In the research, the scientists collected blood samples from 50 COVID-19 patients, and analysed multiple branches of their immune system -- novel coronavirus specific antibodies, helper and killer T cells.

"It was particularly important to us to capture the whole range of disease manifestation from mild to critically ill so we could identify differentiating immunological factors," said study co-author and infectious disease specialist Sydney Ramirez.

The researchers found that all fully recovered individuals had measurable antibody, helper and killer T cell responses against the novel coronavirus SARS-CoV-2.

However, they said the response varied widely in acute COVID-19 patients, with some lacking neutralising antibodies, others helper or killer T cells or any combination thereof.

"When we looked at a combination of all of our data across all 111 measured parameters we found that in general, people who mounted a broader and well-coordinated adaptive response tended to do better," said Carolyn Moderbacher, another co-author of the study from La Jolla Institute for Immunology.

"A strong SARS-CoV-2 specific T cell response, in particular, was predictive of milder disease.
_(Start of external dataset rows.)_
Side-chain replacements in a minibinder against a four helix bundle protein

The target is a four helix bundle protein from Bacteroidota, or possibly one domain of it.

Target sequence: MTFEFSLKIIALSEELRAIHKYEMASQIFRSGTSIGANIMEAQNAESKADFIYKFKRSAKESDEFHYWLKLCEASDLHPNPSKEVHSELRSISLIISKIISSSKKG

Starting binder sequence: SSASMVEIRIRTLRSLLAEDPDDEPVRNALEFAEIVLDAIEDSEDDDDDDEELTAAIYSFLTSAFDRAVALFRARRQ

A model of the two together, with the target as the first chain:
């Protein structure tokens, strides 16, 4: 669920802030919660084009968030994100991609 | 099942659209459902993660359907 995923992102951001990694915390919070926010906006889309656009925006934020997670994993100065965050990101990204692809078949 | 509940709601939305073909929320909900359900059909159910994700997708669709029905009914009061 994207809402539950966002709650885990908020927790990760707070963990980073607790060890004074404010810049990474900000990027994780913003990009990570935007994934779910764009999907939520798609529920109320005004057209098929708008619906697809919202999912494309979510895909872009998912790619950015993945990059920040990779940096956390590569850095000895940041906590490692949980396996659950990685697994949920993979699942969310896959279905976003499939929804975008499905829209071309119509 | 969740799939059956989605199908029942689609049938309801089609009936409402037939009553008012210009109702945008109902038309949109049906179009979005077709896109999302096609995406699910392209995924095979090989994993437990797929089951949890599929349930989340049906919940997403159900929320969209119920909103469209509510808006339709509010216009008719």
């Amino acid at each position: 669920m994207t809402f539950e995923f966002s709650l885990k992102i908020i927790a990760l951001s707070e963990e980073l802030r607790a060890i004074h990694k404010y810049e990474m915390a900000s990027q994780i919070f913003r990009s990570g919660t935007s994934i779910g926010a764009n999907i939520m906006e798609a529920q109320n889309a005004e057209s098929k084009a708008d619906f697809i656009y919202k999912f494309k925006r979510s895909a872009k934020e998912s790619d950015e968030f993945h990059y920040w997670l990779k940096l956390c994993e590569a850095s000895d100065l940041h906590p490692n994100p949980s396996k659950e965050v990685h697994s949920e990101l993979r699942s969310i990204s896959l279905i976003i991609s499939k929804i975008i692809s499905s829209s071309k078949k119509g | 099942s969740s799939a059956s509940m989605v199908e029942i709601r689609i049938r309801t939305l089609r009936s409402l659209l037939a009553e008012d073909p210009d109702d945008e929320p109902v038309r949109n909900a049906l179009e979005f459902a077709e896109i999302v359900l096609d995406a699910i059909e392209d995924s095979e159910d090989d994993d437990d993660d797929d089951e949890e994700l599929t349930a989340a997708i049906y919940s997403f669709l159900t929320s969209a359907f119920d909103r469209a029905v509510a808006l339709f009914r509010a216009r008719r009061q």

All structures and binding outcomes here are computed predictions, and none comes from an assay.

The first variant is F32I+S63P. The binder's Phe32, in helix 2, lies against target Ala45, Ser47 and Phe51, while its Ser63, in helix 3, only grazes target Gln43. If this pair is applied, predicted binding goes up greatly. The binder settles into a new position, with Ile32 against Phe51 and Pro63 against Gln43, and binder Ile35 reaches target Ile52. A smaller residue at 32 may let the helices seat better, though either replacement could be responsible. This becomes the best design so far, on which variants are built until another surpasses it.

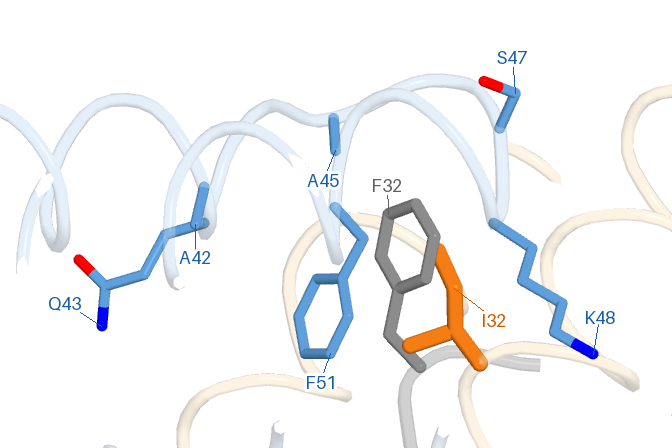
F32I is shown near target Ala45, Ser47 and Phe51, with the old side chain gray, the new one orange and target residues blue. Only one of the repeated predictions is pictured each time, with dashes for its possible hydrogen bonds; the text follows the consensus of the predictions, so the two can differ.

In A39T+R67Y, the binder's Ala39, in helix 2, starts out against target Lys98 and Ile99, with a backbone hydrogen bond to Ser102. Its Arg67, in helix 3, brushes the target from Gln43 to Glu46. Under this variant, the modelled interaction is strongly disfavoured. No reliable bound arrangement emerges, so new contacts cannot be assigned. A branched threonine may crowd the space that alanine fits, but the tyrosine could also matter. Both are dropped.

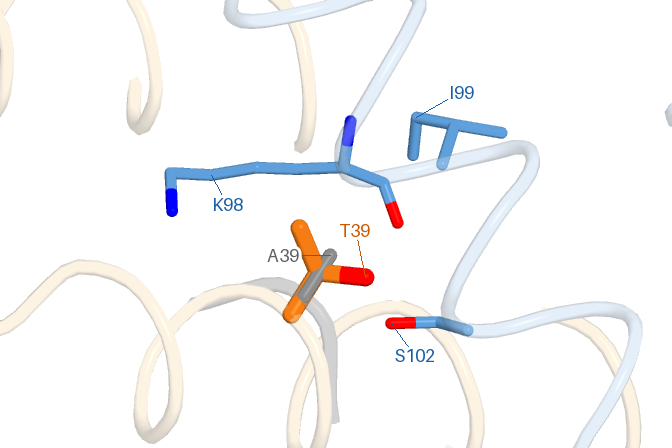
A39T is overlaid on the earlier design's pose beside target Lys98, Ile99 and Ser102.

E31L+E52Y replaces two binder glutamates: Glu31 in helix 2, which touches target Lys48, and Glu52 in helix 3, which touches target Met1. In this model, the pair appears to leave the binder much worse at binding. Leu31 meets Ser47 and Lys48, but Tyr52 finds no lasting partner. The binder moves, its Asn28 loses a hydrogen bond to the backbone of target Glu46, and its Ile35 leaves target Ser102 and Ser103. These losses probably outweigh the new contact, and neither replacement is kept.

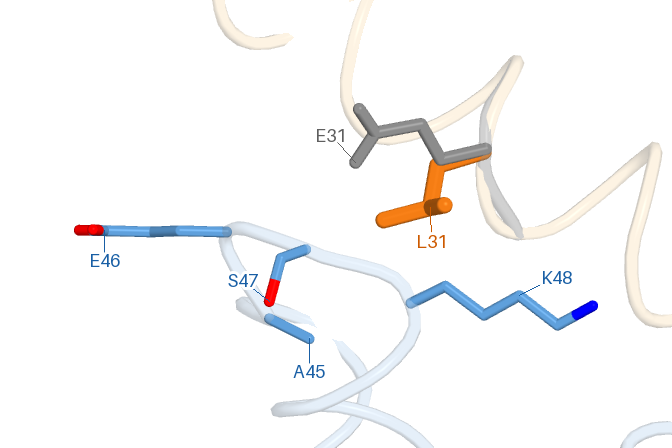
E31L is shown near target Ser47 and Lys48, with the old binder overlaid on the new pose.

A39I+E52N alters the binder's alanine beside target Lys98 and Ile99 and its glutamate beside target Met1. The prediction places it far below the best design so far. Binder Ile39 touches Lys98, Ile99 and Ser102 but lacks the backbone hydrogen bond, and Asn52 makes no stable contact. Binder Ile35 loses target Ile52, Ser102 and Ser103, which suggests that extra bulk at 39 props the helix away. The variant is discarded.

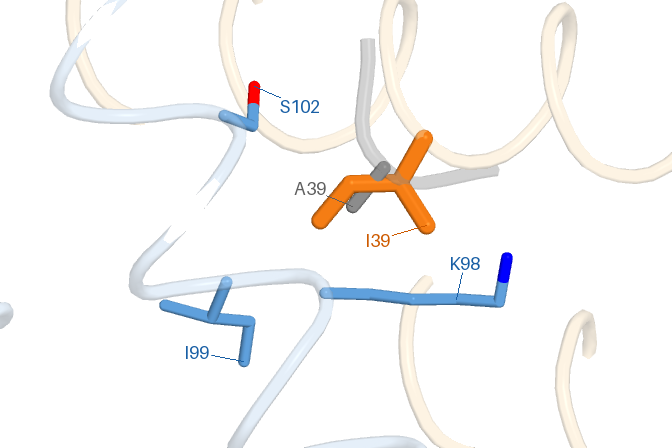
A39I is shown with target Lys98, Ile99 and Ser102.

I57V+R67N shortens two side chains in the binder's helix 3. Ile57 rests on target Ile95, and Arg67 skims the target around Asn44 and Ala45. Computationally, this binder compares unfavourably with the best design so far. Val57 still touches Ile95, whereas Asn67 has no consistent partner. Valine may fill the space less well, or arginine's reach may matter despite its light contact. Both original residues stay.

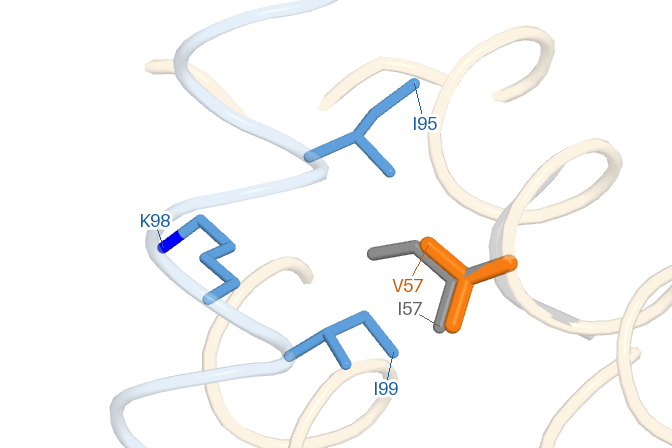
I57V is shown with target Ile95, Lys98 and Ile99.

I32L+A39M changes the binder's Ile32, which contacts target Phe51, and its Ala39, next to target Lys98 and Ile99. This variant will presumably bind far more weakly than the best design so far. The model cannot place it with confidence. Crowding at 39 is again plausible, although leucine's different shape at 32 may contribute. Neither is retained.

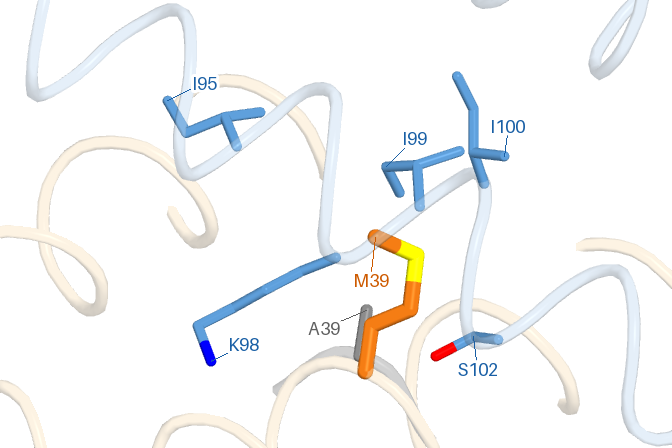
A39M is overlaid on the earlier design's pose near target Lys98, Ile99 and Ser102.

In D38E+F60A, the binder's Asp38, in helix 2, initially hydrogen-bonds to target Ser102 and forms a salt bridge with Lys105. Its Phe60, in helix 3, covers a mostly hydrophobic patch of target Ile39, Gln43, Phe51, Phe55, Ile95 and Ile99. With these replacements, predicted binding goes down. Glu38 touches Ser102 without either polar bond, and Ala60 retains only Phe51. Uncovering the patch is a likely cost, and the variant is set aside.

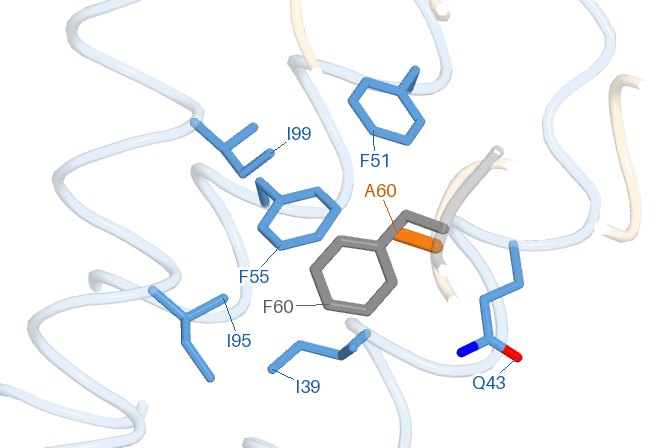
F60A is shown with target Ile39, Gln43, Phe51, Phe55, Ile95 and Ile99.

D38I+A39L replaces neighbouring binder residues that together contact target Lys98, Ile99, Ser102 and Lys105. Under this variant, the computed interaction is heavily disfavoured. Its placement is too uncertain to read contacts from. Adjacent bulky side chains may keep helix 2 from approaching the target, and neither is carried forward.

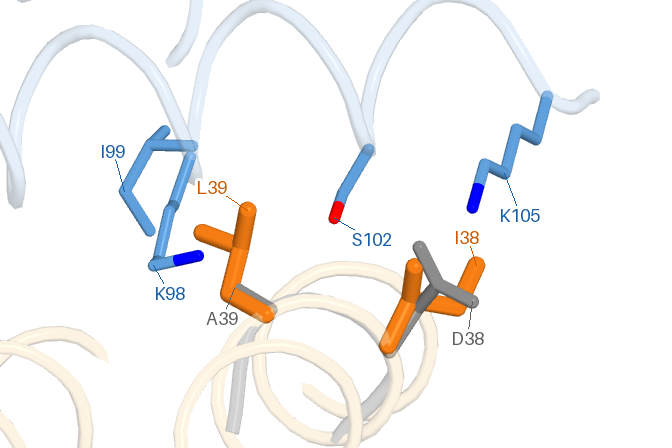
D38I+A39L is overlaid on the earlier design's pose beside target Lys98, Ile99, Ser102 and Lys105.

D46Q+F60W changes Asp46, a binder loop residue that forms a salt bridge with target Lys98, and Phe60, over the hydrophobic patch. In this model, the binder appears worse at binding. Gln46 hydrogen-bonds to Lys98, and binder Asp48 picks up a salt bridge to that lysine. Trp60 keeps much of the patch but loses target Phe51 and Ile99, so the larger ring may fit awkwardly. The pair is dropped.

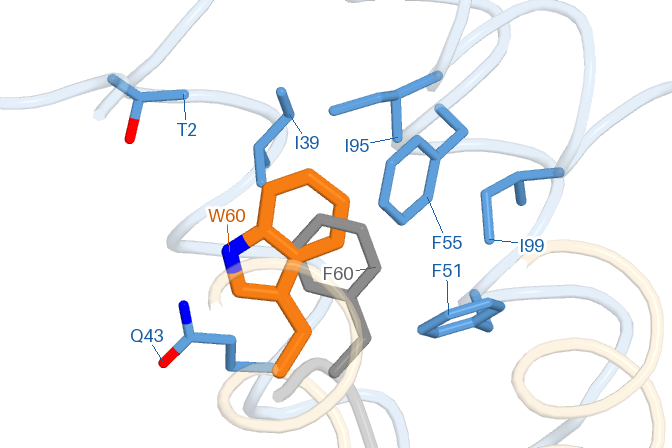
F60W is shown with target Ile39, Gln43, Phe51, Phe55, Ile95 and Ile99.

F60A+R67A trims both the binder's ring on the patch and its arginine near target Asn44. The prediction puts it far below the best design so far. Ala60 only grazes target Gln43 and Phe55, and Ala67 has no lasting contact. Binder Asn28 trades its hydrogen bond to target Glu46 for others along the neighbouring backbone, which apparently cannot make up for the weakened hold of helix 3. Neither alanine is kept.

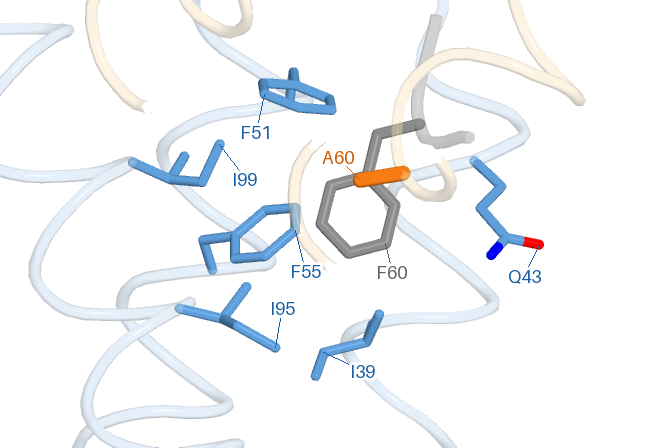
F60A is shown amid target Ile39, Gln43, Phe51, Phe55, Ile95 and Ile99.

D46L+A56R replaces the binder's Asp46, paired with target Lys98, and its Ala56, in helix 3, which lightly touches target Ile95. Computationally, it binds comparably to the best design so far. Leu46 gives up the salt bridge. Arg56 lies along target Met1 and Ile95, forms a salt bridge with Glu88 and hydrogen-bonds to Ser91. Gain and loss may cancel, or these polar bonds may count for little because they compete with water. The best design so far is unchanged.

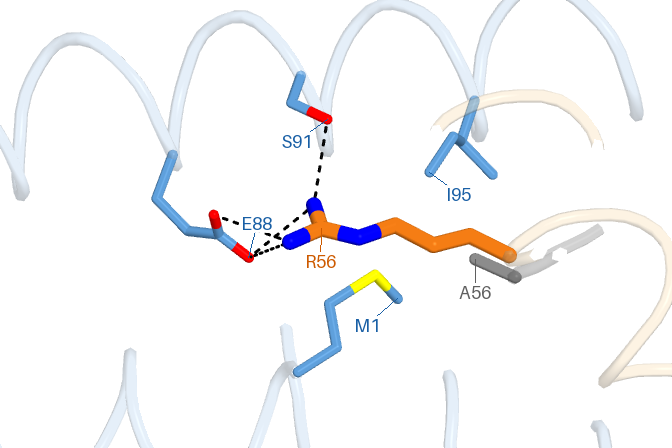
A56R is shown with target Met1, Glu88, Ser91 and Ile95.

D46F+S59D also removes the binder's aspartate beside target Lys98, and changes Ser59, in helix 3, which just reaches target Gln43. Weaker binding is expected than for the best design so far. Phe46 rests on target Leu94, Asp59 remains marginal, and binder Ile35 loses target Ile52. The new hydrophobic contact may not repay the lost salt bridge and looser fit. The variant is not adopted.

Individuals whose immune response was less coordinated tended to have poorer outcomes," Moderbacher said.

The scientists found that the effect was magnified when they broke down the dataset by age.

"People over the age of 65 were much more likely to have poor T cell responses, and a poorly coordinated immune response, and thus have much more severe or fatal COVID-19," Crotty said.

The scientists explained that as people age, the immune system's supply of deployable immature T cells dwindles, with fewer cells available to be activated to respond to a new virus.

"This could either lead to a delayed adaptive immune response that is unable to control a virus until it is too late to limit disease severity or the magnitude of the response is insufficient," Moderbacher said.

The scientists believe T cells, and helper T cells in particular, are associated with better protective immune responses.

"This was perplexing to many people, but controlling a primary infection is not the same as vaccine-induced immunity, where the adaptive immune system is ready to pounce at time zero," Crotty said.

"Thus, these findings indicate it is plausible T cells are more important in natural SARS-CoV-2 infection, and antibodies more important in a COVID-19 vaccine," he said.